— INSTRUCTIONS TO FOLLOW —
Set down every record below exactly as it appears, but without the pictures.

+++ TASK DATA +++

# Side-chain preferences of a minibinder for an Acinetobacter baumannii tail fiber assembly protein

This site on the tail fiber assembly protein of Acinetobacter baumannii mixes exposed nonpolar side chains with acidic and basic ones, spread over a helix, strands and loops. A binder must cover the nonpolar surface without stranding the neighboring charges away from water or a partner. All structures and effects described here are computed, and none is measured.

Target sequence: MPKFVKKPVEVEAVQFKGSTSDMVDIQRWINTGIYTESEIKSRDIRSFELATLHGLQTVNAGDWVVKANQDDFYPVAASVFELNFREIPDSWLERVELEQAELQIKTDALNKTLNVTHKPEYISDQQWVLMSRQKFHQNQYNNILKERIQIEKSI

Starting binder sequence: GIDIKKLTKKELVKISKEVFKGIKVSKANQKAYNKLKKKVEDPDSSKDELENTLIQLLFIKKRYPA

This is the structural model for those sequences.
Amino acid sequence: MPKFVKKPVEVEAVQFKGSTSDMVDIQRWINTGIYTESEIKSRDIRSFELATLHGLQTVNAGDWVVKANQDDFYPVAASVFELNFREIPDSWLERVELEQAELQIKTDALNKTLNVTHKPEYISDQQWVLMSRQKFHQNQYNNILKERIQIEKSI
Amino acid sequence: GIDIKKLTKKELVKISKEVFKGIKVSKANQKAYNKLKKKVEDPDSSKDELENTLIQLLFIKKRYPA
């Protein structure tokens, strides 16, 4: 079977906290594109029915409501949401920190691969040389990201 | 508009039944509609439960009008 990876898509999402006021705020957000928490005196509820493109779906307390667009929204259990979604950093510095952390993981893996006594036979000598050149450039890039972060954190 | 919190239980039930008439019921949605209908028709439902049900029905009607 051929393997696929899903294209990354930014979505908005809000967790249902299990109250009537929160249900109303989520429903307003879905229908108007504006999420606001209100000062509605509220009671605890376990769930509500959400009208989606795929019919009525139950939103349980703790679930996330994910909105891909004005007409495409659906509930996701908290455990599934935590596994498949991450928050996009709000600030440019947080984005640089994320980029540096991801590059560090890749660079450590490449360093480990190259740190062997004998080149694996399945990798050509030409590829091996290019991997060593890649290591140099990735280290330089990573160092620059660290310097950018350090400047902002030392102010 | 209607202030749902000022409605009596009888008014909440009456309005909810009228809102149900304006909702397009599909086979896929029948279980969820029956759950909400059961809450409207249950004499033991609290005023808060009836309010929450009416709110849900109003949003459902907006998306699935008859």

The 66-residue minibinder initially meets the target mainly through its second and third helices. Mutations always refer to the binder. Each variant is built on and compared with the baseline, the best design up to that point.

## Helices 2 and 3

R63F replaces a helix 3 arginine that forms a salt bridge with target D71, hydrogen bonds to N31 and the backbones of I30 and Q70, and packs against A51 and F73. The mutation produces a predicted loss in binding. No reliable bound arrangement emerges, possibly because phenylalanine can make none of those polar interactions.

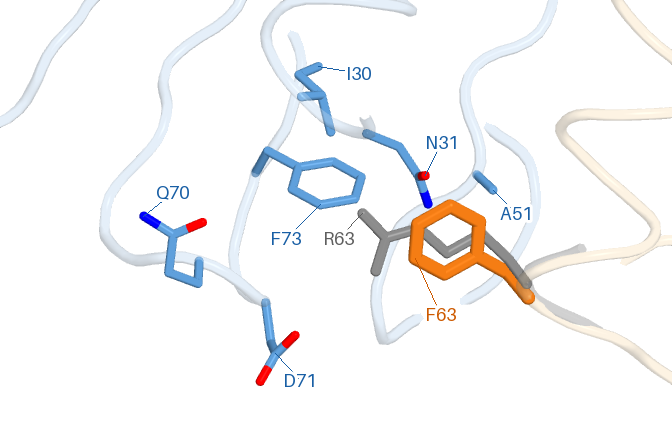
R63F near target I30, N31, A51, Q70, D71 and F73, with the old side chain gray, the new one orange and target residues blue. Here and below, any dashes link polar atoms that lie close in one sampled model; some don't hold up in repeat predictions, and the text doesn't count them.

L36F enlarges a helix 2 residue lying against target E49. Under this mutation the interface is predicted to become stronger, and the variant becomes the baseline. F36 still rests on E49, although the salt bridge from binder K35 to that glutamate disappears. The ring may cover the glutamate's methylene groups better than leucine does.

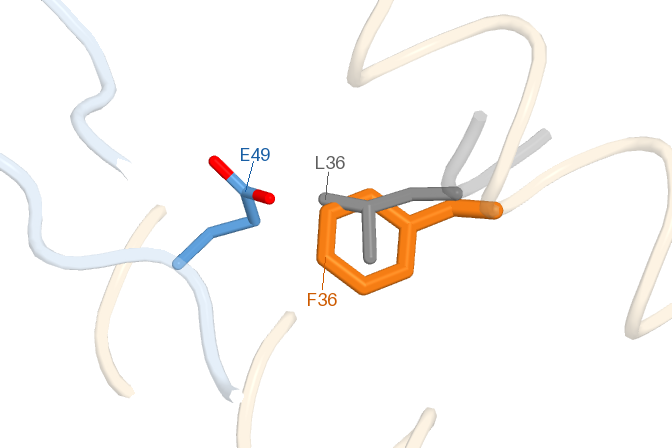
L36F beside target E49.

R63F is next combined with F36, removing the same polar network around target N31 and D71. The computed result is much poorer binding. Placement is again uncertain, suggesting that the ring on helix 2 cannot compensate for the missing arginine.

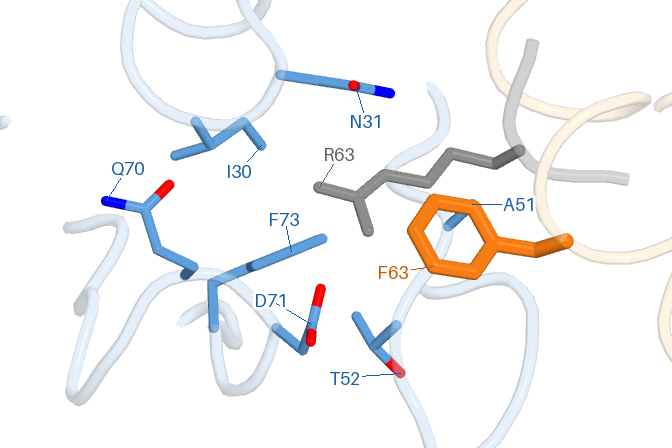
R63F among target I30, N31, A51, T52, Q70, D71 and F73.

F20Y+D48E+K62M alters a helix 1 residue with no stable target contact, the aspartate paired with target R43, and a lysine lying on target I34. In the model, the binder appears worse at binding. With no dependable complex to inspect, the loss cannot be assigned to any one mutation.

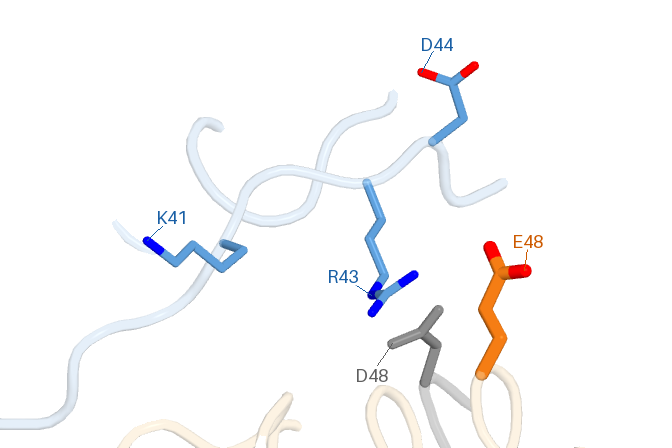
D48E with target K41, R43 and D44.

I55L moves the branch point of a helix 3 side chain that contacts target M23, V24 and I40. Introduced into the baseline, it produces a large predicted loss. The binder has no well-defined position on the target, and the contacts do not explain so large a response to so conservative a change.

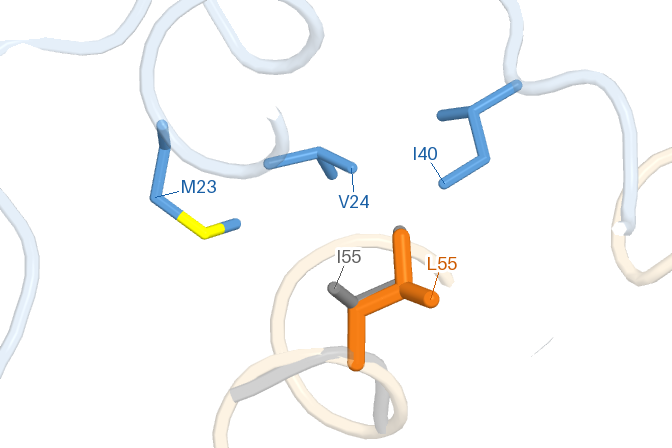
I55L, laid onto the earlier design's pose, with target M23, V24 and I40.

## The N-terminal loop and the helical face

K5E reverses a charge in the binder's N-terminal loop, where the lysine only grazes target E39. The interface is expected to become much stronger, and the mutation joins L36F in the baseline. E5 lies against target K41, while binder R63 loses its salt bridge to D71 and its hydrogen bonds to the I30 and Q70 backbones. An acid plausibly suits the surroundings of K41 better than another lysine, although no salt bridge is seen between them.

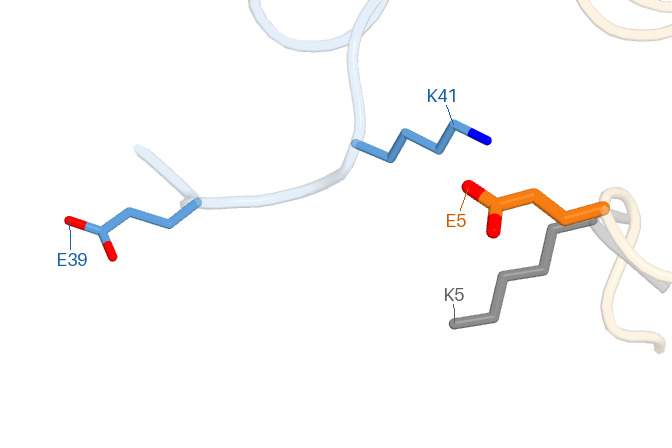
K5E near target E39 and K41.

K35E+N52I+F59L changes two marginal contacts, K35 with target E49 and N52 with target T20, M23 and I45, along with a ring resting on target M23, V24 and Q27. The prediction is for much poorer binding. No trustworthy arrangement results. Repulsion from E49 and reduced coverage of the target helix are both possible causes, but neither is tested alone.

+++

— RESPONSE BOX —
# Side-chain preferences of a minibinder for an Acinetobacter baumannii tail fiber assembly protein

This site on the tail fiber assembly protein of Acinetobacter baumannii mixes exposed nonpolar side chains with acidic and basic ones, spread over a helix, strands and loops. A binder must cover the nonpolar surface without stranding the neighboring charges away from water or a partner. All structures and effects described here are computed, and none is measured.

Target sequence: MPKFVKKPVEVEAVQFKGSTSDMVDIQRWINTGIYTESEIKSRDIRSFELATLHGLQTVNAGDWVVKANQDDFYPVAASVFELNFREIPDSWLERVELEQAELQIKTDALNKTLNVTHKPEYISDQQWVLMSRQKFHQNQYNNILKERIQIEKSI

Starting binder sequence: GIDIKKLTKKELVKISKEVFKGIKVSKANQKAYNKLKKKVEDPDSSKDELENTLIQLLFIKKRYPA

This is the structural model for those sequences.
Amino acid sequence: MPKFVKKPVEVEAVQFKGSTSDMVDIQRWINTGIYTESEIKSRDIRSFELATLHGLQTVNAGDWVVKANQDDFYPVAASVFELNFREIPDSWLERVELEQAELQIKTDALNKTLNVTHKPEYISDQQWVLMSRQKFHQNQYNNILKERIQIEKSI
Amino acid sequence: GIDIKKLTKKELVKISKEVFKGIKVSKANQKAYNKLKKKVEDPDSSKDELENTLIQLLFIKKRYPA
């Protein structure tokens, strides 16, 4: 079977906290594109029915409501949401920190691969040389990201 | 508009039944509609439960009008 990876898509999402006021705020957000928490005196509820493109779906307390667009929204259990979604950093510095952390993981893996006594036979000598050149450039890039972060954190 | 919190239980039930008439019921949605209908028709439902049900029905009607 051929393997696929899903294209990354930014979505908005809000967790249902299990109250009537929160249900109303989520429903307003879905229908108007504006999420606001209100000062509605509220009671605890376990769930509500959400009208989606795929019919009525139950939103349980703790679930996330994910909105891909004005007409495409659906509930996701908290455990599934935590596994498949991450928050996009709000600030440019947080984005640089994320980029540096991801590059560090890749660079450590490449360093480990190259740190062997004998080149694996399945990798050509030409590829091996290019991997060593890649290591140099990735280290330089990573160092620059660290310097950018350090400047902002030392102010 | 209607202030749902000022409605009596009888008014909440009456309005909810009228809102149900304006909702397009599909086979896929029948279980969820029956759950909400059961809450409207249950004499033991609290005023808060009836309010929450009416709110849900109003949003459902907006998306699935008859």

The 66-residue minibinder initially meets the target mainly through its second and third helices. Mutations always refer to the binder. Each variant is built on and compared with the baseline, the best design up to that point.

## Helices 2 and 3

R63F replaces a helix 3 arginine that forms a salt bridge with target D71, hydrogen bonds to N31 and the backbones of I30 and Q70, and packs against A51 and F73. The mutation produces a predicted loss in binding. No reliable bound arrangement emerges, possibly because phenylalanine can make none of those polar interactions.

R63F near target I30, N31, A51, Q70, D71 and F73, with the old side chain gray, the new one orange and target residues blue. Here and below, any dashes link polar atoms that lie close in one sampled model; some don't hold up in repeat predictions, and the text doesn't count them.

L36F enlarges a helix 2 residue lying against target E49. Under this mutation the interface is predicted to become stronger, and the variant becomes the baseline. F36 still rests on E49, although the salt bridge from binder K35 to that glutamate disappears. The ring may cover the glutamate's methylene groups better than leucine does.

L36F beside target E49.

R63F is next combined with F36, removing the same polar network around target N31 and D71. The computed result is much poorer binding. Placement is again uncertain, suggesting that the ring on helix 2 cannot compensate for the missing arginine.

R63F among target I30, N31, A51, T52, Q70, D71 and F73.

F20Y+D48E+K62M alters a helix 1 residue with no stable target contact, the aspartate paired with target R43, and a lysine lying on target I34. In the model, the binder appears worse at binding. With no dependable complex to inspect, the loss cannot be assigned to any one mutation.

D48E with target K41, R43 and D44.

I55L moves the branch point of a helix 3 side chain that contacts target M23, V24 and I40. Introduced into the baseline, it produces a large predicted loss. The binder has no well-defined position on the target, and the contacts do not explain so large a response to so conservative a change.

I55L, laid onto the earlier design's pose, with target M23, V24 and I40.

## The N-terminal loop and the helical face

K5E reverses a charge in the binder's N-terminal loop, where the lysine only grazes target E39. The interface is expected to become much stronger, and the mutation joins L36F in the baseline. E5 lies against target K41, while binder R63 loses its salt bridge to D71 and its hydrogen bonds to the I30 and Q70 backbones. An acid plausibly suits the surroundings of K41 better than another lysine, although no salt bridge is seen between them.

K5E near target E39 and K41.

K35E+N52I+F59L changes two marginal contacts, K35 with target E49 and N52 with target T20, M23 and I45, along with a ring resting on target M23, V24 and Q27. The prediction is for much poorer binding. No trustworthy arrangement results. Repulsion from E49 and reduced coverage of the target helix are both possible causes, but neither is tested alone.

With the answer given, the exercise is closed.